Seems I've picked a timely topic: here's Greil Marcus (who loves words so much he sometimes gets himself utterly tangled in them) on why the lyrics to Roxy Music's "More Than This," ultimately, don't matter. And the latest issue of Entertainment Weekly (with - inevitably - American Idol idiots on the cover) features a rather uninspired "debate" on whether lyrics matter (thanks to Rog for pointing out that article). I forget the two writers' names, but I'll refer to them as Anti-Lyrics Guy and Pro-Lyrics Guy, respectively. Pro-Lyrics Guy generally scores more points here, mostly because Anti-Lyrics Guy seems, well, not very bright: if he can't tell what a lyric's about instantly, he dismisses it as meaningless nonsense, and he can't seem to conceive that a song might evoke and engage more than a single mood simultaneously. (His grappling with Dylan's "Idiot Wind" is just plain embarrassing.) ALG also falls into the time-honored trap of imagining that if lyrics matter, they should work on the printed page, like poetry - which is kind of like saying that if you like oil and vinegar dressing with your salad, surely you'll enjoy downing a bottle of the same. "Lyrics" means "words meant to be sung"; and we can talk about the lyric origins of poetry all we want, but much of the poetic canon was never meant to be sung, and plenty of it (despite its attention to sound) probably prefers to be read rather than heard. What looks stupid on the page, and what sounds inane when read aloud, can become transcendent in a musical context. For instance: on the page, a line like "Anyway, the thing is, what I really mean" seems pointless, slack, a sign of poor editing. But sung (in Elton John and Bernie Taupin's "Your Song," as it happens), it becomes expressive of the proverbial tongue-tiedness that afflicts lovers attempting to translate their trembling into the rather too rigid fit of language.

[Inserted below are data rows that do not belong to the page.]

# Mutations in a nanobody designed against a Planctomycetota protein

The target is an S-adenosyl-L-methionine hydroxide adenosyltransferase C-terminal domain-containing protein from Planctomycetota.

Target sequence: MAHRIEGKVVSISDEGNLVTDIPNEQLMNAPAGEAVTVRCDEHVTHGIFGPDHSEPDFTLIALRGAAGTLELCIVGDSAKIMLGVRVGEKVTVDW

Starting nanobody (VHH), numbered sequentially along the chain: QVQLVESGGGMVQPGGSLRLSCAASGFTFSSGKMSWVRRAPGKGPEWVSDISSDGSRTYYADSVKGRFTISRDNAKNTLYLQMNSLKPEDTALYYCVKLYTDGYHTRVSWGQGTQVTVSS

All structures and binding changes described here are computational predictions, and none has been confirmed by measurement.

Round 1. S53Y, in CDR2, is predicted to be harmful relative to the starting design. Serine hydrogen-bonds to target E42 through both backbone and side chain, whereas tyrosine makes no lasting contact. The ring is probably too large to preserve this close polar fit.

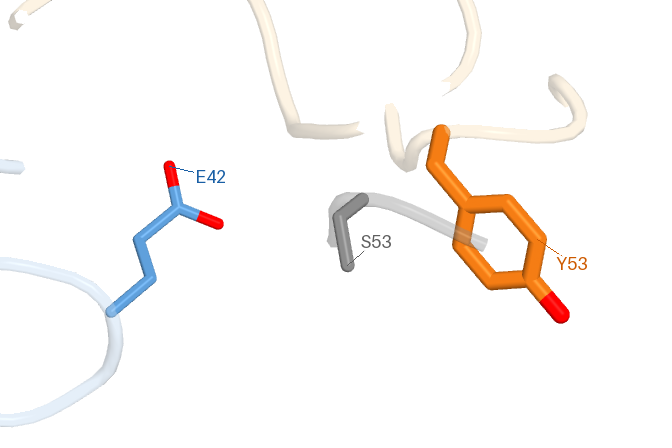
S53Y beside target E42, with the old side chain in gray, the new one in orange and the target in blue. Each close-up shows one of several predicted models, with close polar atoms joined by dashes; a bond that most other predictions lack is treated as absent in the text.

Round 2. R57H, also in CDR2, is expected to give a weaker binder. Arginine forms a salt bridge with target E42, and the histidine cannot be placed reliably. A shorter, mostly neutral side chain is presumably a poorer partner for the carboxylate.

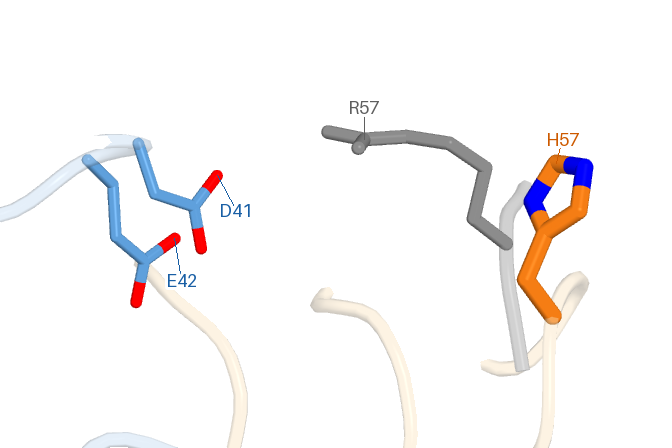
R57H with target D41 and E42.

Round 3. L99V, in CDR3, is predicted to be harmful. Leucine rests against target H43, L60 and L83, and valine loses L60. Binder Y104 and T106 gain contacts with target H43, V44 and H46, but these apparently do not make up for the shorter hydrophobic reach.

The EW article also implies an all-or-nothing approach (as if titled "Lyrics: Do We Need Them At All?") - which is just stupid. Of course lyrics matter; I just argue that they're less important than many journalists seem to think, and that I, personally, pay them less attention than many people do. Generally, I'm more capable of ignoring dumb lyrics with shit-hot music than the reverse - not that awful lyrics don't get in the way of my enjoyment, only that I can ignore them, willfully. If the music does nothing for me, fine, give me the lyric sheet.

Presenting...the Lie-O-Meter!

Everyone's familiar with the idea of the Big Lie: repeat an untruth often and loudly enough, and people will come to believe it. The Asshole-in-Chief and his cronies seem to have come up with a new theory: tell lies in sheer quantity, so that they swarm around truth like thousands of piranha, and people will just avert their eyes.